Step up out of the burpee?
Most people will do best with stepping up, one leg at a time, to the box before jumping over. If you are a burpee ‘ninja’ you may try jumping both feet up to the edge of the box, but with the total volume of reps, and the duration of the workout, this will be a strategy for a limited few. Just make sure you jump up onto the box with both feet if you plan on doing this one ‘as prescribed’!
Do not open your hips all the way on top of the box
On ‘regular’ box jumps, we need to see hips open. For this standard, we do not! If you are comfortable landing in a deep squat on top of the box and then jumping/stepping down, do it! Taller athletes, or people who aren’t as flexible, will need to land with more open legs. That said, you still do not need to open up the hips all the way. Some people may start their turn around during the jump. I.e. both feet jump, land 90 degrees from where you started, then land another 90 degrees so you are facing the box. I haven’t seen any rules against this, but you are still using this variation at your own risk!
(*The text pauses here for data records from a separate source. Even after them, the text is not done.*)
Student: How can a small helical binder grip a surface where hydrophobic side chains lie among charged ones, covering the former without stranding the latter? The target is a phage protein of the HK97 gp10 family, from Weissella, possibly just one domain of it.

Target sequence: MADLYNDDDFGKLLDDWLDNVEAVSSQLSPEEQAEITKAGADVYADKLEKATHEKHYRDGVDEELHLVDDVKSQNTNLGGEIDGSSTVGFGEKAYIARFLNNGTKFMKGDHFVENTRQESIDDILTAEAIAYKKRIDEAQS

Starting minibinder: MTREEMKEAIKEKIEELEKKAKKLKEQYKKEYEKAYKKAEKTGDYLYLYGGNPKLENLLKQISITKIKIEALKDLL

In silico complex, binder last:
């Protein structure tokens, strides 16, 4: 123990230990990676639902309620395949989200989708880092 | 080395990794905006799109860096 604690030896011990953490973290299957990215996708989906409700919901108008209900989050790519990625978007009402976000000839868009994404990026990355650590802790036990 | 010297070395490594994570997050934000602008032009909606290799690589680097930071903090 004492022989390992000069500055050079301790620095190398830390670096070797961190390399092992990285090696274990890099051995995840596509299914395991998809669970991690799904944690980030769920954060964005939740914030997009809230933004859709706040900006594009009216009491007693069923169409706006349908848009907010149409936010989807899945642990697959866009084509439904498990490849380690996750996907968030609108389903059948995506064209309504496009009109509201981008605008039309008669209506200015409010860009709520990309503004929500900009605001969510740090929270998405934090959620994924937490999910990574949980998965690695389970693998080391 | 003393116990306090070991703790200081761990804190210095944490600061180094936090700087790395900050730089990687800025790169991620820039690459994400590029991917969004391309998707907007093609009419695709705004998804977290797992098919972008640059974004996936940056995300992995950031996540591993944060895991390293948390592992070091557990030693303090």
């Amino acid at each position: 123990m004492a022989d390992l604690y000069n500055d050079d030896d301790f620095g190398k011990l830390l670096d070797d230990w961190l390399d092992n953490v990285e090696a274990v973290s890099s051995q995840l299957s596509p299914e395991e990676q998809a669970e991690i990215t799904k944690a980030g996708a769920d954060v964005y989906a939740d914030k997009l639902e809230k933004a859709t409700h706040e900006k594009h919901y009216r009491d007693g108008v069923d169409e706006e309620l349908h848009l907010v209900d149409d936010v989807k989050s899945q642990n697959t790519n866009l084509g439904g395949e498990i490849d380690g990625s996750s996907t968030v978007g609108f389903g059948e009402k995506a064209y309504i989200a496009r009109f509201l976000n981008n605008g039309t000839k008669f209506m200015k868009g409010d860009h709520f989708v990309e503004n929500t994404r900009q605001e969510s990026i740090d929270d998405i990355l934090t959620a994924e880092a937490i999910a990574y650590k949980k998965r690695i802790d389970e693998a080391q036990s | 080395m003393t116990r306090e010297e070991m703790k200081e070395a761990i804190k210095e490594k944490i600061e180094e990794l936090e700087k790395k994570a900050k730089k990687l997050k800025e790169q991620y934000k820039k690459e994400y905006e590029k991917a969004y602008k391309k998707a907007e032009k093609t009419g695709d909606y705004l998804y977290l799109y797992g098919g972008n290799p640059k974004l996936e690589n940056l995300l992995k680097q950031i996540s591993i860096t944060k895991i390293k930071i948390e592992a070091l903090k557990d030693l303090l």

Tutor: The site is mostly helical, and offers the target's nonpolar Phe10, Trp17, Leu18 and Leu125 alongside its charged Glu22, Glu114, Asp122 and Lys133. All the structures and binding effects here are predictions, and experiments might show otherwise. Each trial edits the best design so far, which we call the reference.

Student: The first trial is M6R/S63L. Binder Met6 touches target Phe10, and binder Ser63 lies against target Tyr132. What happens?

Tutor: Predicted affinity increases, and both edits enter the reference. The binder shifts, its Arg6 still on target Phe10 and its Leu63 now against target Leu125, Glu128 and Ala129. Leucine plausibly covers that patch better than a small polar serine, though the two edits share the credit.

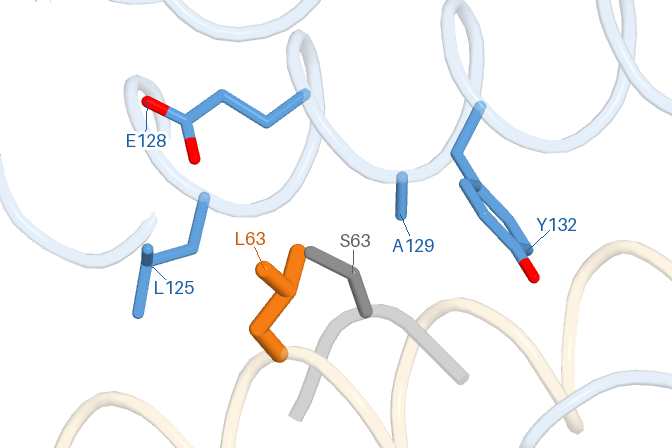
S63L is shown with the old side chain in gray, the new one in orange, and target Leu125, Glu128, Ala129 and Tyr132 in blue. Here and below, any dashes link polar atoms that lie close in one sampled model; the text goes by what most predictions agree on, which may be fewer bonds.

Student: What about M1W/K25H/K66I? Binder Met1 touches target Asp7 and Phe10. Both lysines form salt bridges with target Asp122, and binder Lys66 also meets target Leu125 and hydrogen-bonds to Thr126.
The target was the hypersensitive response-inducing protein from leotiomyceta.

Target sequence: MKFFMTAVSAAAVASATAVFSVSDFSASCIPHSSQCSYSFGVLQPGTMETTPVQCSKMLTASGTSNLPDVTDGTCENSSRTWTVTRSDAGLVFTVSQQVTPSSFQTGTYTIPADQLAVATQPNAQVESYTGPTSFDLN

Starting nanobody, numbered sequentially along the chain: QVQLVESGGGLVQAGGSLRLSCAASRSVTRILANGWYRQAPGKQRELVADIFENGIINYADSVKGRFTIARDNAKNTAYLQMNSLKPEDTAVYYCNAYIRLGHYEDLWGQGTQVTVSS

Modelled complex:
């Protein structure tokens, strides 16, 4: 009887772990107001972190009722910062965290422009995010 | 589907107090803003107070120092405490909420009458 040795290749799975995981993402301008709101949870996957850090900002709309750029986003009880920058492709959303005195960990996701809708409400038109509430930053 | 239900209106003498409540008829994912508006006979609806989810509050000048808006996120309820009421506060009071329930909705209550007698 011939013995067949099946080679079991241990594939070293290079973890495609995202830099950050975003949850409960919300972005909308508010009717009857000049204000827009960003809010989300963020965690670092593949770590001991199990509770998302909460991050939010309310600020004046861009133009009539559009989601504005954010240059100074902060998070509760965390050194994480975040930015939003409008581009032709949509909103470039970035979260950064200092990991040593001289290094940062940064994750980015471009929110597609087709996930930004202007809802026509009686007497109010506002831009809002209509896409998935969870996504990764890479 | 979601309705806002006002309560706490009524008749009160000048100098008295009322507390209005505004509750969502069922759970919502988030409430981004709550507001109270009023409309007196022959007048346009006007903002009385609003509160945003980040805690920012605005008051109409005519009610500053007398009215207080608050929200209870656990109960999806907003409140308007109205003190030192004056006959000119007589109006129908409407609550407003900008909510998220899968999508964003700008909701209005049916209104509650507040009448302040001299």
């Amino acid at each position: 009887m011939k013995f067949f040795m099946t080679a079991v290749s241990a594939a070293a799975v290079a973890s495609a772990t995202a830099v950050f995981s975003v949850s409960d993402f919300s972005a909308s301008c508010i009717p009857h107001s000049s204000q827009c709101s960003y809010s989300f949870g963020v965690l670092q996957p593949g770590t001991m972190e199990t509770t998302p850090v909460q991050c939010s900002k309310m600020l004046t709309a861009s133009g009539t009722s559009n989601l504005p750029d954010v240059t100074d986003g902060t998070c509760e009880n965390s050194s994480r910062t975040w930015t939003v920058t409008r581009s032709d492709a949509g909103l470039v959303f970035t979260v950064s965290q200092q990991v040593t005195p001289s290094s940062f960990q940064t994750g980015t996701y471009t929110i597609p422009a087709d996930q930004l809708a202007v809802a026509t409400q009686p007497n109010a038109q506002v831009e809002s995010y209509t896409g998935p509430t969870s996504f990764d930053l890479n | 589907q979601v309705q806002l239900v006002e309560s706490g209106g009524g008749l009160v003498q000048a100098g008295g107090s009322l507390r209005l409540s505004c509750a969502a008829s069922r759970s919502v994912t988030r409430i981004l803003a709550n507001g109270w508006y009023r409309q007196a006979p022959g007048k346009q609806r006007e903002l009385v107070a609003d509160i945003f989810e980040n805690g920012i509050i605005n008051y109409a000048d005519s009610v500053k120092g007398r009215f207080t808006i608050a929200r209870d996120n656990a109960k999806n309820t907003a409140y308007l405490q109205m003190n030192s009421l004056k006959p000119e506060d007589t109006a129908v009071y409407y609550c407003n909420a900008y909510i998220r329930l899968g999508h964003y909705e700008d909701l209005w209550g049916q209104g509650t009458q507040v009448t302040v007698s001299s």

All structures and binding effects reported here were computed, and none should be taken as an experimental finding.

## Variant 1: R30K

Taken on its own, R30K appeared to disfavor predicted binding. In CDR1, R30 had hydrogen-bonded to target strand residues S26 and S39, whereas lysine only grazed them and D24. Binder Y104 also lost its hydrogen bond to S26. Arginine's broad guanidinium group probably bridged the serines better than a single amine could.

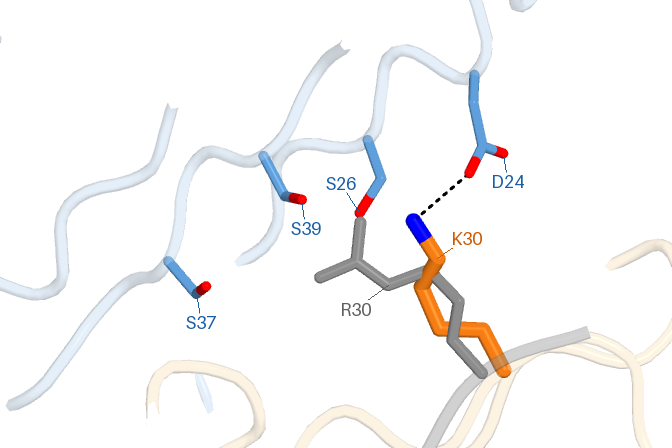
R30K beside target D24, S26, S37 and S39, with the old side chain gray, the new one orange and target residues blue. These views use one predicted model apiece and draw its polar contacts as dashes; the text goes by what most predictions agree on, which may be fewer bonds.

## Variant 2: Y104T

Stepping down off the box and turning
If you are doing a ‘step down’, I recommend starting to turn at least 90 degrees so that you have less total motion. If you step down, then turn, you’ll be doing extra ‘stuff’ and that will eat up your time and energy!
Repeat attempts? (and more)
If you are really keen on getting a great score, you may need to try this one twice. I do not recommend more than that due to the volume. Part of the reason I recommend this one more than once is that week 1 always has a lot more people enter so every second/rep has a much larger ‘weight’ than in later weeks. This is especially true for Masters.
But keep in mind that if you do this one more than twice, you are running the risk of injury and/or you are putting your training on hold for the rest of the Open. We know that we aren’t likely to see these movements again (it isn’t impossible, but hopefully there isn’t too much overlap), so that means we can continue to focus on other movements that ARE likely (muscle ups, chest to bar, toes to bar, double unders, wall ball, etc.). Hammering yourself for a second or third attempt on the “hope” to get an extra couple reps isn’t a good gamble!
Good luck and have fun! And keep in mind, that no matter how you end up ranking, you will be a more experienced athlete. Treat this experience as a test and as a learning opportunity!